When a Perry Como version of “O Little Town of Bethlehem” came on, he started singing along, purely out of instinct.
“O little town ... how still we see thee lie ...”
His deep voice echoed in the high-ceilinged first-floor rooms. Tilly crept out to the stair landing and sat down. It was George, the owner of the Crowe’s Nest and also of an impressive baritone singing voice. He was singing along with a radio, and she was suddenly filled with an ineffable mixture of nostalgia and yearning.
She whispered along with the words ...
And now she realized where she had heard that voice and who it belonged to.
He’d been a junior at Piney Point High, and she’d been a senior. He had brownish hair and a wispy attempt at a mustache and was so skinny he’d earned the hated nickname of Sticks.
Definitely, her unwitting landlord was Sticks Holloway, genius math prodigy who also possessed the loveliest baritone voice Tilly had ever heard. They’d been in high school glee club together—she a so-so soprano, he apparently the only nongay glee guy, whose very existence made him the target of an unending stream of torment from the alpha male jocks of Piney Point, including her future ex-husband, Denny.
Of course, Sticks wasn’t his real name. It was ... George. She nodded. George Holloway.
A certifiable math genius, he’d graduated a year early and entered MIT as a sophomore, at the tender age of sixteen.
Her phone lit up with an incoming call, and she pressed connect as she hurried back into the confines of her garret.
“Tilly, I’m so sorry,” Ruth said, sounding genuinely remorseful. “I just got your message. Don’t tell me you’re still hiding out in that attic.”
“My car’s dead.”
“You should have called Triple A,” Ruth said. “Or Uber. You can’t stay there indefinitely.”
“I don’t belong to Triple A. So where do you suggest I stay for the next two weeks?”
“I’d let you stay here, but ...”
“But you and Gina live in a two-bedroom cottage, and Dooley and Theo are coming home from boarding school. I get it.”
“They got home last night,” Ruth said. “They’re eating machines. I’d forgotten humans could consume that much food in twenty-four hours. What are we going to do about finding you a place to live?”
“Nothing, until I get paid after Christmas,” Tilly said, trying to tamp down the mounting despair she was feeling. “I just have to get through the next two weeks, until my new place is ready.”

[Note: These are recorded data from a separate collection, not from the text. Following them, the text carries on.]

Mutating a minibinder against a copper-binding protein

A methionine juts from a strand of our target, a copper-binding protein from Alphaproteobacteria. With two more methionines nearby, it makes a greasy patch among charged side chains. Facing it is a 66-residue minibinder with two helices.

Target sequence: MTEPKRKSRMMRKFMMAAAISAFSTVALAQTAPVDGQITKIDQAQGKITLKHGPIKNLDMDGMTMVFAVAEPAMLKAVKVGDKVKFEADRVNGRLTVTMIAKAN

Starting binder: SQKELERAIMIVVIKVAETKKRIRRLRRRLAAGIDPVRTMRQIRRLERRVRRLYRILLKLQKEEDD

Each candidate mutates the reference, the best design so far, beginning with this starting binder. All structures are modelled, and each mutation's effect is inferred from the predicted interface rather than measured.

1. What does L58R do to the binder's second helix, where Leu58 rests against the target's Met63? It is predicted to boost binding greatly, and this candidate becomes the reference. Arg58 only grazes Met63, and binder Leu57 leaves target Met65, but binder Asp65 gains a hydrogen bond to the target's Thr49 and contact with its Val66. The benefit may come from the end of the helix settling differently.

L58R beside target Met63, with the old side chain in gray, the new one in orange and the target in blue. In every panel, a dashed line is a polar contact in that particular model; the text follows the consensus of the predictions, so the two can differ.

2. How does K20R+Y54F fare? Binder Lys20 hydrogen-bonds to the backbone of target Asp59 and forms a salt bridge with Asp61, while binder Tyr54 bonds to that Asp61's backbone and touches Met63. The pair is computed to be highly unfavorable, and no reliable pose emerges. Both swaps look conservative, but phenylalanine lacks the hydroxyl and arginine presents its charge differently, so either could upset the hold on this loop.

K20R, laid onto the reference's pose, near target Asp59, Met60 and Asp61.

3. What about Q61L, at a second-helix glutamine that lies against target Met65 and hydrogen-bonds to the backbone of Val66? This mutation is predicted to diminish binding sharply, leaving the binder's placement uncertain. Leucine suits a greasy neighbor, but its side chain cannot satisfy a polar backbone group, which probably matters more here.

“Denny owes you,” Ruth said fiercely. “He’s such a worm. This is all on him.”
“I told you I don’t want a dime from him.”
“Ugggh. When I think of all you went through with him, it makes me want to scream. Bad enough he was a liar and a cheat—he actually stole from you, Tilly. That house was half yours. More than half. You made the down payment, put all that work into it yourself, and then he sold it out from under you, and you walked away with nothing, just because the judge is one of his fishing buddies ...”

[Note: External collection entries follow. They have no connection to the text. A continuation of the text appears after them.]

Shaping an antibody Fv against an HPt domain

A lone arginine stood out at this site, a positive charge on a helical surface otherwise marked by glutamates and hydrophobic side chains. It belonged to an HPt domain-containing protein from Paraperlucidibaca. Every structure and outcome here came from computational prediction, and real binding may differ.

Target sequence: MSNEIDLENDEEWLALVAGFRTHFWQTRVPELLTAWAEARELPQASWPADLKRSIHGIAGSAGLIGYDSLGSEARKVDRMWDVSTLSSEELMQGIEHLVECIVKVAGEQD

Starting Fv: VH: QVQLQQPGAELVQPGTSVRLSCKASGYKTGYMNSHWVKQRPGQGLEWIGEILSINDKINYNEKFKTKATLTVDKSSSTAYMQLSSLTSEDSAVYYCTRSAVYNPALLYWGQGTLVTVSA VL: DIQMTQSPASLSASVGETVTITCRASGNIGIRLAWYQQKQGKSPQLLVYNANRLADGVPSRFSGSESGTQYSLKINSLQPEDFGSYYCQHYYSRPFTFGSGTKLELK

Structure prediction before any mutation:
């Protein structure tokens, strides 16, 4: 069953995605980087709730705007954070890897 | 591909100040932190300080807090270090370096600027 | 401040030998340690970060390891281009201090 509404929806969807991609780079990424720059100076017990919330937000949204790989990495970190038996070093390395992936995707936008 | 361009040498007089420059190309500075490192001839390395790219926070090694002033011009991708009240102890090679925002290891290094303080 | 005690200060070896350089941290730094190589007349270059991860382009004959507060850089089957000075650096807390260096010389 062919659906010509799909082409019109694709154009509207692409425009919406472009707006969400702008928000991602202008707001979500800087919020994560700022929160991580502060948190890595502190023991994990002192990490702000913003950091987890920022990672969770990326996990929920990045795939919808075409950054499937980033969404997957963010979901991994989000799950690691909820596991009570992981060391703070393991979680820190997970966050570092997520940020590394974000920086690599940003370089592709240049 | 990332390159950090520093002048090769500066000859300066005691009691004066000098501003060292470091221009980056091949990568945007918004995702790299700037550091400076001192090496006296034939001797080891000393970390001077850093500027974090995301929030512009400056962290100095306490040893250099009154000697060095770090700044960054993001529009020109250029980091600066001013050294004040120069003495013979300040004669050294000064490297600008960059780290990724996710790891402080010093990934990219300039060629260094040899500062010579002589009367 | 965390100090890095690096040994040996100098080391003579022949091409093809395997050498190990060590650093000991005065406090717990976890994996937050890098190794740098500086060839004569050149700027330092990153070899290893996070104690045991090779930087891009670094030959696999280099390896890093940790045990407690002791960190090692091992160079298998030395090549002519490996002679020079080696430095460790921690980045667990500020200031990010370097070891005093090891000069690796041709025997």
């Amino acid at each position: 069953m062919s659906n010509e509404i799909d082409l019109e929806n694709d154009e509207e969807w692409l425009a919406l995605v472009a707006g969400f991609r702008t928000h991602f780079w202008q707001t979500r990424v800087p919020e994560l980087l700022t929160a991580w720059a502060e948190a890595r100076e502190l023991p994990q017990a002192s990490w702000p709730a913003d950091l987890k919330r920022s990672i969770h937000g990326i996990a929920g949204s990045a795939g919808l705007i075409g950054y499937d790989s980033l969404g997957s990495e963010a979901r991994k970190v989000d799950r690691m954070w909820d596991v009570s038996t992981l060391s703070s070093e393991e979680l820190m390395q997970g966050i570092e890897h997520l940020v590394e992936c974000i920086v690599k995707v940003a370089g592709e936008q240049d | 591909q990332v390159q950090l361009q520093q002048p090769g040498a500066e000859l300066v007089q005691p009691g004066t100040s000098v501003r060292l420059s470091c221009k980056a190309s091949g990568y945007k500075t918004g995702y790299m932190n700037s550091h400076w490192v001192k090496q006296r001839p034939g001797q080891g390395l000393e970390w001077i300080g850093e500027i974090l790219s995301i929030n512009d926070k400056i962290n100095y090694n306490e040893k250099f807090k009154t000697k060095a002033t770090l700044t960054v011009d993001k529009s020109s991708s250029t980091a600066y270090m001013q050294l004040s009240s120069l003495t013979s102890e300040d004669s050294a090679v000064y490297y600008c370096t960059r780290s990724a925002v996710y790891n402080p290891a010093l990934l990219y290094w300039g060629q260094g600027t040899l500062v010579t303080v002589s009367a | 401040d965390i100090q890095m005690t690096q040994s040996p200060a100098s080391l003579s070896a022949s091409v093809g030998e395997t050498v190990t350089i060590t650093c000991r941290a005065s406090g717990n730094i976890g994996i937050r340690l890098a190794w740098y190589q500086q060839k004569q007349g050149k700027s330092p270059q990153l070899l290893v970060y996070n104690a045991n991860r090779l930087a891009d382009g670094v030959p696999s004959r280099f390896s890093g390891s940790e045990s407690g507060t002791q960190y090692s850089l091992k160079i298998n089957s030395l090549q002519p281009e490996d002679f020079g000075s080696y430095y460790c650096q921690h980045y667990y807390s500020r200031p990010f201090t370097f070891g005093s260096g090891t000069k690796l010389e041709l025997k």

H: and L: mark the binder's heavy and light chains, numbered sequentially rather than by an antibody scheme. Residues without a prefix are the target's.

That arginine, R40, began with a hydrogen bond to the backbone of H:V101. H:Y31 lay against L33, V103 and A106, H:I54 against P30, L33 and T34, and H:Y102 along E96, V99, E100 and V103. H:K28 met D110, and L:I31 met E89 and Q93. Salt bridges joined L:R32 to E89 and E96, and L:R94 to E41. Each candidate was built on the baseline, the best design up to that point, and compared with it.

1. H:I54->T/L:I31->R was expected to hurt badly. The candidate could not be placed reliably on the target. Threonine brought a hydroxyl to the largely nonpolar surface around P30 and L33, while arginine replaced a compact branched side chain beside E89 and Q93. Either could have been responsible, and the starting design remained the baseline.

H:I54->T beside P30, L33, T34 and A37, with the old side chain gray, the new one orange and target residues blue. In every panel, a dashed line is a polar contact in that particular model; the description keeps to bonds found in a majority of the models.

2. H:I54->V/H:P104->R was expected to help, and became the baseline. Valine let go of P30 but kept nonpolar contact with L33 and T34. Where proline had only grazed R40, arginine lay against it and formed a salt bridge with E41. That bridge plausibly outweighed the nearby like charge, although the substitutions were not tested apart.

“If I have to live in a van down by the river for the rest of my life, I’m still better off than I was six months ago. So let’s change the subject. My phone battery is getting low, and there’s no outlet in the attic. Do me a favor: see what you can find out about Augustus Crowe.”
“Easy peasy.”
Tilly heard Ruth’s fingertips racing across a keyboard. Ruth was a ninja at ferreting out obscure or arcane data from the internet. She’d managed to track down Denny’s lastgirlfriend just on the basis of a blurry photo of the two of them on the girl’s best friend’s Facebook page. Within an hour, Ruth had the girl’s address, phone number, and place of employment—which, no big surprise, turned out to be a gentleman’s club called Bonerz.

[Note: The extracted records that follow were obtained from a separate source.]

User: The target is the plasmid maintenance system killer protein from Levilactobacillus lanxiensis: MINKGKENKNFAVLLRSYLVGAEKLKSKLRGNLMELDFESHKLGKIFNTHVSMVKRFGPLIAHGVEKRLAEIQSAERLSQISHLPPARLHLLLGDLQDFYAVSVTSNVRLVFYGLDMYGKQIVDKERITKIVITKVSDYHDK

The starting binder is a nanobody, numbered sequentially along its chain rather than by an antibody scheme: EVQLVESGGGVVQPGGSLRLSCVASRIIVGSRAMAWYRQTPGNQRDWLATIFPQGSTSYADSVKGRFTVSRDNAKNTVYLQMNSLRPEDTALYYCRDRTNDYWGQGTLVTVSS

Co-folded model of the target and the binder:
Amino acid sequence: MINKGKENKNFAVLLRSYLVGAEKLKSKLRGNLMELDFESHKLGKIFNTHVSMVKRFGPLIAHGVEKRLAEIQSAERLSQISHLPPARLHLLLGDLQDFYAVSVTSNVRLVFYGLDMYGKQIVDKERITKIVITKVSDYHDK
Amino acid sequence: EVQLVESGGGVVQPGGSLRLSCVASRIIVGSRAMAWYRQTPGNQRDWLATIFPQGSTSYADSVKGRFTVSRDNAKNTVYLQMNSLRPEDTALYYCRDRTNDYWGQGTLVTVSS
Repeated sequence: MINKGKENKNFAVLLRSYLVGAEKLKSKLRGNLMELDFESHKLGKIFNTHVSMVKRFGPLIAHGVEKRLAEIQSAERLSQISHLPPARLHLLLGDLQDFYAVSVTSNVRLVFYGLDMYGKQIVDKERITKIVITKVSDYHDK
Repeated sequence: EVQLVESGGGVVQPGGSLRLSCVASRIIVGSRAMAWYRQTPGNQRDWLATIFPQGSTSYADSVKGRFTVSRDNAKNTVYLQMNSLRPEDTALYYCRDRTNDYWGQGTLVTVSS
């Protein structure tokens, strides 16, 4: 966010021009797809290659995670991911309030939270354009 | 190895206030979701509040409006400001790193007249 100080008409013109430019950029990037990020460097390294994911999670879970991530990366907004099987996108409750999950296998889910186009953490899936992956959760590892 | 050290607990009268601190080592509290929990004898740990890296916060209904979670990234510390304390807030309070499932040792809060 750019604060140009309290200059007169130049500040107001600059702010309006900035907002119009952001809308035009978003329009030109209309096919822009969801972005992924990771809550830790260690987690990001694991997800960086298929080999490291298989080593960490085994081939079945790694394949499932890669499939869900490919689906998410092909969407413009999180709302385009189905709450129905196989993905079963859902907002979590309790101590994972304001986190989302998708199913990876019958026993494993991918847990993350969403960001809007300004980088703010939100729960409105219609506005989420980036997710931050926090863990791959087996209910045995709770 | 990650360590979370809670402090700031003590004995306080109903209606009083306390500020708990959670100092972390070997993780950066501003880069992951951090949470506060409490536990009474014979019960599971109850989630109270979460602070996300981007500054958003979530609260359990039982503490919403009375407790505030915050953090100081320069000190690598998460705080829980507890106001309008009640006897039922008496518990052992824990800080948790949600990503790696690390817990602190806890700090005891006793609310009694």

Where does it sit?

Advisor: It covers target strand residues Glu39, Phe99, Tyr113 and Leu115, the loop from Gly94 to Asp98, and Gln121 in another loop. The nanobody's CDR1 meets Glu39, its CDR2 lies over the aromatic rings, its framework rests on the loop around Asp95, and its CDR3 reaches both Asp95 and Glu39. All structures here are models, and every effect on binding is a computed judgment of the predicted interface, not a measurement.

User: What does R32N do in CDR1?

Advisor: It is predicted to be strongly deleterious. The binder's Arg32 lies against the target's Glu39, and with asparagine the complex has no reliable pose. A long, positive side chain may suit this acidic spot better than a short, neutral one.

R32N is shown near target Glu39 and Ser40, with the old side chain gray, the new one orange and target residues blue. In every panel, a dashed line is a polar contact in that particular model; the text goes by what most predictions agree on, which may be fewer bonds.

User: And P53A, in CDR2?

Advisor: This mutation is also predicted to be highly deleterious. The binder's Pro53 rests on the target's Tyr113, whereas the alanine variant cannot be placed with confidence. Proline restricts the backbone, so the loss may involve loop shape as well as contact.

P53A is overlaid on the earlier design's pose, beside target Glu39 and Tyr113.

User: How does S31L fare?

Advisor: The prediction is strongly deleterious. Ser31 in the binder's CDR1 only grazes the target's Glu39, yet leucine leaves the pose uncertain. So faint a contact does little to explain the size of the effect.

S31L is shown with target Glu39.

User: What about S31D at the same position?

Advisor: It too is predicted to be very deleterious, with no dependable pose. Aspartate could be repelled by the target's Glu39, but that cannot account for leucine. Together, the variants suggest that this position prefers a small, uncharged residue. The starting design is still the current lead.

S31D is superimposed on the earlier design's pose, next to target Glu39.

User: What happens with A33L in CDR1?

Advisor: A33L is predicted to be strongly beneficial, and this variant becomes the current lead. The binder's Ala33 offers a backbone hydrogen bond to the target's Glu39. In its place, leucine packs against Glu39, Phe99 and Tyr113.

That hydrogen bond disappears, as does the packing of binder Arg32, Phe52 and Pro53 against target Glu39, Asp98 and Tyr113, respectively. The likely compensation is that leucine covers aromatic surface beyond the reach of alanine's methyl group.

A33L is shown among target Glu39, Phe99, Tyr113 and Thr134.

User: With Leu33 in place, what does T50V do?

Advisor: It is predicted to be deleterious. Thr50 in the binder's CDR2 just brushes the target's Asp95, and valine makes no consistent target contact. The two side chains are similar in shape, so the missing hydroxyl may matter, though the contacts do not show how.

“Got the obit,” Ruth said. “George Augustus Crowe. Died at his residence in Simpkinsville.” Ruth listed where he’d been born and raised and then the names of his surviving family, including a nephew named Peter George Holloway.
“I knew it,” Tilly exclaimed. “George is actually Sticks Holloway. Remember him? A year behind us in high school. Total rocket scientist type.”
“Doesn’t ring a bell,” Ruth said.
“Our senior year, Denny and his idiot pals mounted a write-in campaign to get George elected to the homecoming court.”
“Ohhhhh,” Ruth said. “Now I remember. That poor guy.”